If the recommendations included say side dishes people commonly like to eat with what you search for, other recipes submitted by the same community member, or other recipes popular with people who rated/reviewed this recipe highly, it might be helpful to other kinds of cooks. But that would actually slow the users I first identified down. They’re more likely to find what they want and less likely to run out of options before they do with the current system. So the recommendation system might benefit from always including at least one or two recipes that are not similar name matches, but it should still heavily favor those close name matches above other worthwhile recommendations. This can be accomplished by giving weight levels to recommendations based on how the system came up with them. Name matches might be weighted 0.7, while appropriate sides/recipes from the same community member/other recipes popular with people who rated/reviewed that recipe might each be weighted 0.1. So you always get some mix, not just exact or similar name matches.

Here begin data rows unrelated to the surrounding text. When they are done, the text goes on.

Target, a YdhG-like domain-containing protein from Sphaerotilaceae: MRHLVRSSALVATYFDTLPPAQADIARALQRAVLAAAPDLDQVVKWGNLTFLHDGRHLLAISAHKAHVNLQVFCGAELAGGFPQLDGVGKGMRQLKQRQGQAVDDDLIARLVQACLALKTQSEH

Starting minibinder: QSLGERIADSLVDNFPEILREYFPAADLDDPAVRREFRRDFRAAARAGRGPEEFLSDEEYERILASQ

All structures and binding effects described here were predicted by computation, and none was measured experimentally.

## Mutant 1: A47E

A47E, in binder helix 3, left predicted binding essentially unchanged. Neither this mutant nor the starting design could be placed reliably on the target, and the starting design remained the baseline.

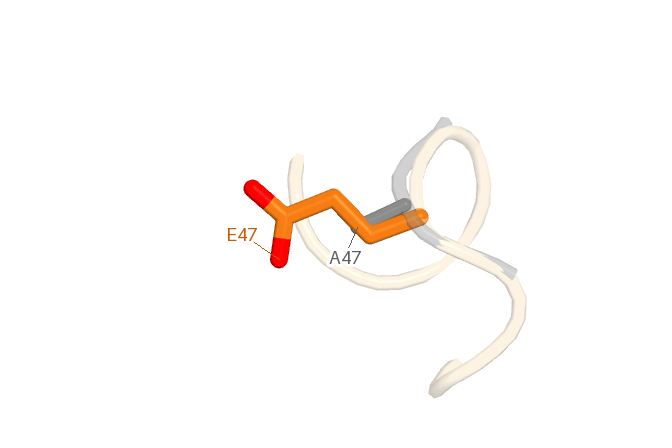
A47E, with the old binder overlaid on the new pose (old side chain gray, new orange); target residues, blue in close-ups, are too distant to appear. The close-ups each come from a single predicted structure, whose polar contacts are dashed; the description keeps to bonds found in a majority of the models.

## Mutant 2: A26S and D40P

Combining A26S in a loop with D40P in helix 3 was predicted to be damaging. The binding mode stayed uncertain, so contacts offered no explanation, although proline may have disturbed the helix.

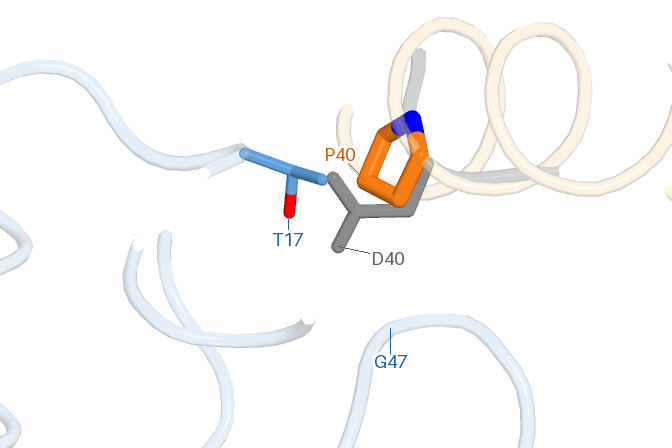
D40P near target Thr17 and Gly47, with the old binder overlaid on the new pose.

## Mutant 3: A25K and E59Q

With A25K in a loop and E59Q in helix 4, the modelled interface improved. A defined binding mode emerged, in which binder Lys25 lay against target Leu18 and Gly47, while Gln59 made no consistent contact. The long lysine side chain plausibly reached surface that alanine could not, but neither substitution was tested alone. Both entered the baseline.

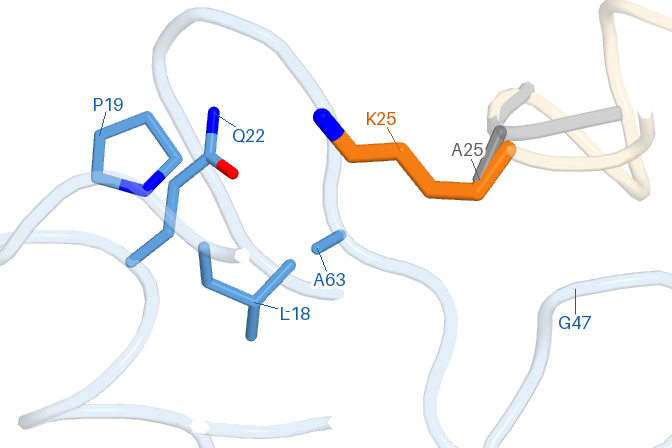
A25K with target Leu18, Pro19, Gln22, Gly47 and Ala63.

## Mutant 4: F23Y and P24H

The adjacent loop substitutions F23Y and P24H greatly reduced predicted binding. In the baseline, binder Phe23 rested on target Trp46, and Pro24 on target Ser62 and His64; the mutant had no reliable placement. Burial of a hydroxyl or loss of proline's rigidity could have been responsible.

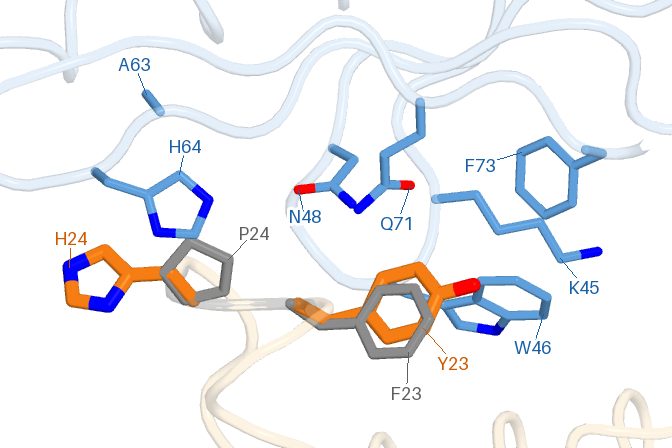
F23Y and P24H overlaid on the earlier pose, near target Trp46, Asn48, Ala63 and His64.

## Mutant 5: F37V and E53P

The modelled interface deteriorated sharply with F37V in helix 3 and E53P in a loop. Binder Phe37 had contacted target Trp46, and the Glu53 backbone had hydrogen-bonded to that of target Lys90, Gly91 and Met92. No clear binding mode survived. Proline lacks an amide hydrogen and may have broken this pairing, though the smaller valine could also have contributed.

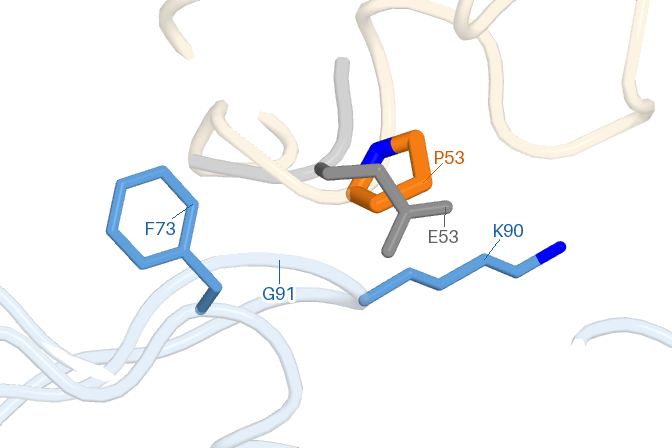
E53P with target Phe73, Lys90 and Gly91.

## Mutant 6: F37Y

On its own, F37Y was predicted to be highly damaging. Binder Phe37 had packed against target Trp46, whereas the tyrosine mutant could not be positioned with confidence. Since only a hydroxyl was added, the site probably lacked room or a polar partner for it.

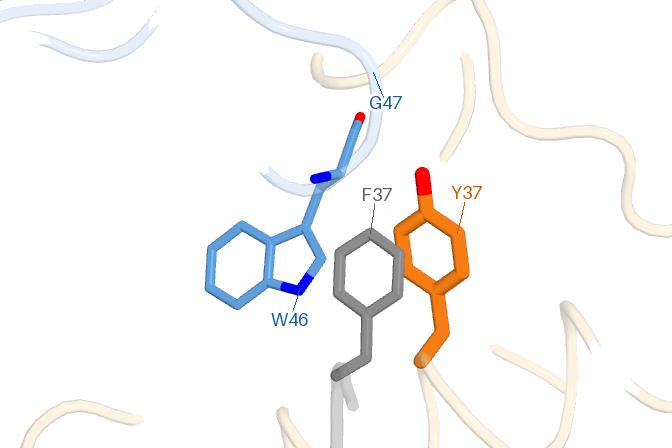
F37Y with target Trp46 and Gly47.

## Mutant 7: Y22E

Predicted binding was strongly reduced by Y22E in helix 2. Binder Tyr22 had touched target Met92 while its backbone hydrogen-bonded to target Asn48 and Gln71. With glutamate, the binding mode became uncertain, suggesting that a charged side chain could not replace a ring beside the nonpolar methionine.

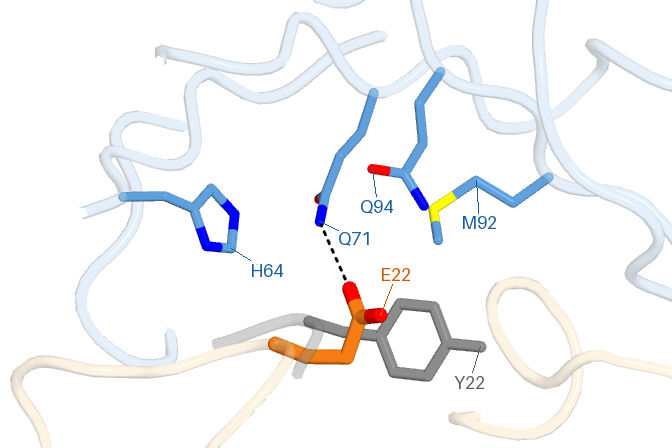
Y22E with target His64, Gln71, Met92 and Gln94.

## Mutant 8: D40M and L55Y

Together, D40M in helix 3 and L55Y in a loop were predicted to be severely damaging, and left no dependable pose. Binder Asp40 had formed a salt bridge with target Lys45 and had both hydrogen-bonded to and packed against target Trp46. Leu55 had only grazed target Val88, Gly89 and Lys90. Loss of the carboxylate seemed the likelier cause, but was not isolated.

Another improvement could be efforts to bring users out of their cuisine silos and provide them with the joy of discovering something new. So if you searched for a Tex-Mex dish, perhaps some of the “You’ll Also Love” recommendations could be dishes from other South American cuisines. This can be accomplished by giving the distance between cuisines a measure and always providing at least a couple of recommendations that exist beyond, but close to, the group the dish you searched for is in. We would just have to adjust the weights of possible recommendations again.